- Directed by: Nahnatchka Khan
- Screenplay by: Julia Bicknell
- Produced by: Nahnatchka Khan; Jennifer Carreras; Julia Bicknell;
- Starring: Rebecca Ferguson; Greta Lee;
- Production companies: MRC; Fierce Baby;
- Countries: United Kingdom; United States;
- Language: English

= Honeymoon / Funeral =

Film by Nahnatchka Khan

Honeymoon / Funeral is an upcoming romantic comedy film directed by Nahnatchka Khan based on a script by Julia Bicknell and starring Rebecca Ferguson and Greta Lee.

== Premise ==
Two women meet on a flight from LA to London – one en route to her honeymoon by herself after being left at the altar by her girlfriend, the other headed home for her mother's funeral – and wind up spending the week together.

== Cast ==
- Rebecca Ferguson
- Greta Lee
- Carrie Coon as Sarah

== Production ==
In August 2026, set photos leaked of Rebecca Ferguson and Greta Lee filming a lesbian romantic comedy in London.
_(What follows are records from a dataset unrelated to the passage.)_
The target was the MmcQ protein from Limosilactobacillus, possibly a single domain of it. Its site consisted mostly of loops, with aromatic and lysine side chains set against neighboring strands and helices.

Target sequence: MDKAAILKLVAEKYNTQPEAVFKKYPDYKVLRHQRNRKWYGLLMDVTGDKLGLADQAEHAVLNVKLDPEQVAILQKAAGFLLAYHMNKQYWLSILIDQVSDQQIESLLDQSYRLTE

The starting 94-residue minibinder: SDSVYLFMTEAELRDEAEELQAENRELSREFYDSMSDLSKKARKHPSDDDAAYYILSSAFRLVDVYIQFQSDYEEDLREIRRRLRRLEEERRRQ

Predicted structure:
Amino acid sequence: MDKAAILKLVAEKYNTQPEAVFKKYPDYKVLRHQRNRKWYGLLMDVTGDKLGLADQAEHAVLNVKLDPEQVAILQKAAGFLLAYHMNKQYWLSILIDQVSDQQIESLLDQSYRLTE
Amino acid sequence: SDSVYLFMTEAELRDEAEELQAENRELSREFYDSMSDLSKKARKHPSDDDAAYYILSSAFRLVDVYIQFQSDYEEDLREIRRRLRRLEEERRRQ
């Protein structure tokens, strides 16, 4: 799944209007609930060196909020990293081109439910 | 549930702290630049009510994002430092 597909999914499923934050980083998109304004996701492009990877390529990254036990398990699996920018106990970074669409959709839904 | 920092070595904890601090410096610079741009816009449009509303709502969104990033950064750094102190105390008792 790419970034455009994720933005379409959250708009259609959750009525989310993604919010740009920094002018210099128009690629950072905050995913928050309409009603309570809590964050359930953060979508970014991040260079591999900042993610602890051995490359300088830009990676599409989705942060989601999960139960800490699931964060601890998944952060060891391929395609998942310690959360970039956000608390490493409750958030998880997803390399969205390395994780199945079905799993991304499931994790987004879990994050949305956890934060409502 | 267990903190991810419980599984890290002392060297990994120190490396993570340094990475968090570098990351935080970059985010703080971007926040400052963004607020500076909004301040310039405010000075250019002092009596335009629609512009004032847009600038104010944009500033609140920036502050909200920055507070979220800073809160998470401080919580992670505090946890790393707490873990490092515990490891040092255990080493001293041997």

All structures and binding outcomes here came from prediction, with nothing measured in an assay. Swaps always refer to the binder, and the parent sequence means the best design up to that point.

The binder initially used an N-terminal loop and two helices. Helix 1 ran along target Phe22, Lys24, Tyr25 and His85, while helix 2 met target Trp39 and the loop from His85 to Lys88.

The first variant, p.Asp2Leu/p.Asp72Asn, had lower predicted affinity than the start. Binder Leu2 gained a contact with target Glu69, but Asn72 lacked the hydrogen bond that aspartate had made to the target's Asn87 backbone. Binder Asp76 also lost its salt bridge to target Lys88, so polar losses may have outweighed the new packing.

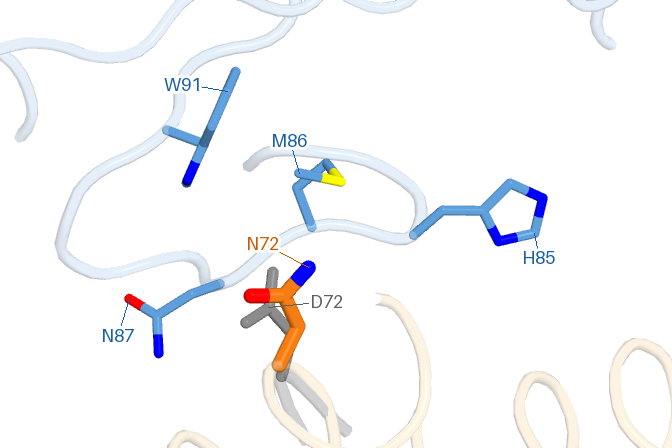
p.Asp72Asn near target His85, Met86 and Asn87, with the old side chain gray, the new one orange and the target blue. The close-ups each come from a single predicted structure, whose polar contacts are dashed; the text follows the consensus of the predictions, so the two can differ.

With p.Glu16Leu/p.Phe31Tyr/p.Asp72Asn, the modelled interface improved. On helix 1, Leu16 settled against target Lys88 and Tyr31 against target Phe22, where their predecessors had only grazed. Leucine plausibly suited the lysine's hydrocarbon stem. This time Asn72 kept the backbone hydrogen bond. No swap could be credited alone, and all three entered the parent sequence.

In a prior July interview with Willem Dafoe, published by Interview magazine, Lee mentioned she was set to travel to London for a new romance film. The following month, Honeymoon / Funeral was confirmed to be in production with Nahnatchka Khan directing a screenplay by Julia Bicknell. That same month, Deadline Hollywood reported that Carrie Coon had joined the cast as Sarah, the ex-fiancée of Lee’s character.

== Release ==
FilmNation Entertainment will sell the distribution rights to the film at the Toronto International Film Festival in September 2026.